- **Activity**
In the records that follow, how many lines contain the word "containing"? Give only that figure.

-------- Data under study --------

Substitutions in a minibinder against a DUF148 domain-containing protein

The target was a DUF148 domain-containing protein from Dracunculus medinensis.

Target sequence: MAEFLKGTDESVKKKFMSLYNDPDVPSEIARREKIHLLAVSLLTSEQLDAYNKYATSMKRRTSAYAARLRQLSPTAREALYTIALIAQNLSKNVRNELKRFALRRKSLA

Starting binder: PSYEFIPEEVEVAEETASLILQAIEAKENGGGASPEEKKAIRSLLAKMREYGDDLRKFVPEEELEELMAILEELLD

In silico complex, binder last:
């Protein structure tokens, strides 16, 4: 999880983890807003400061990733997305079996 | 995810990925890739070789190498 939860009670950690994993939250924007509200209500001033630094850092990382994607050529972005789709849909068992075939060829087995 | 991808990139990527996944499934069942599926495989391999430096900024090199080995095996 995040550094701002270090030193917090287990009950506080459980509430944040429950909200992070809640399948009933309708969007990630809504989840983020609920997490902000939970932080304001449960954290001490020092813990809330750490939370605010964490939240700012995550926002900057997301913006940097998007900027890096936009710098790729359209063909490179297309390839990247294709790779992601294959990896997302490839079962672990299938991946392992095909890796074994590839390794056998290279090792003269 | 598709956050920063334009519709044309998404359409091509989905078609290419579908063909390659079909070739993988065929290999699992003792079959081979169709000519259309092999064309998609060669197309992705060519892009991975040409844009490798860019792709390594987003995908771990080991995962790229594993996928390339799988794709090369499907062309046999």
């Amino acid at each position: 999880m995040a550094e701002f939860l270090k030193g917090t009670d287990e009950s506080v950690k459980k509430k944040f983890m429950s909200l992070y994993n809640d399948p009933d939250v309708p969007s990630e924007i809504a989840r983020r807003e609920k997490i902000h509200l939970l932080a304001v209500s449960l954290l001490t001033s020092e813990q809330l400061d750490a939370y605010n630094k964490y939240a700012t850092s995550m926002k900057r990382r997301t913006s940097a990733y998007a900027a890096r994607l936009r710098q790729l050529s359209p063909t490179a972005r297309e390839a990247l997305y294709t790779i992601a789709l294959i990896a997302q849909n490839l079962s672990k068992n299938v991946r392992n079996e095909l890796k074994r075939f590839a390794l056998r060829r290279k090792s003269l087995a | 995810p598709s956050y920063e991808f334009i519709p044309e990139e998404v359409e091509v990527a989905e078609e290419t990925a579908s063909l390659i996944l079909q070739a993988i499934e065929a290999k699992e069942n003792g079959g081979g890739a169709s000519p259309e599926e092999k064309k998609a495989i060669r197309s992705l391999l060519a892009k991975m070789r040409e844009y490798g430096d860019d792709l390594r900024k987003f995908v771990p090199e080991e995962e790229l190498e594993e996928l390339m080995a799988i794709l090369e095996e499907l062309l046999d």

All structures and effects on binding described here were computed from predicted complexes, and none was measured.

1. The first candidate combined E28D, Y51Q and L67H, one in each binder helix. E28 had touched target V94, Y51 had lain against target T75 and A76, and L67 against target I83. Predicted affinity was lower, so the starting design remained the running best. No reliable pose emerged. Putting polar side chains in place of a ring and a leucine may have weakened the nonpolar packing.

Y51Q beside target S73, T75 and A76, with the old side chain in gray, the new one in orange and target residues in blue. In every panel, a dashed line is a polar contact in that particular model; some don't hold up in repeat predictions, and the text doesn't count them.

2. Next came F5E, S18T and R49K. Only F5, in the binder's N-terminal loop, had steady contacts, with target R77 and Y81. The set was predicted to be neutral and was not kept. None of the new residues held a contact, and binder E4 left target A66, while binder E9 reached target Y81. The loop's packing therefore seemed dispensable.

--------

- **Problem solution**
2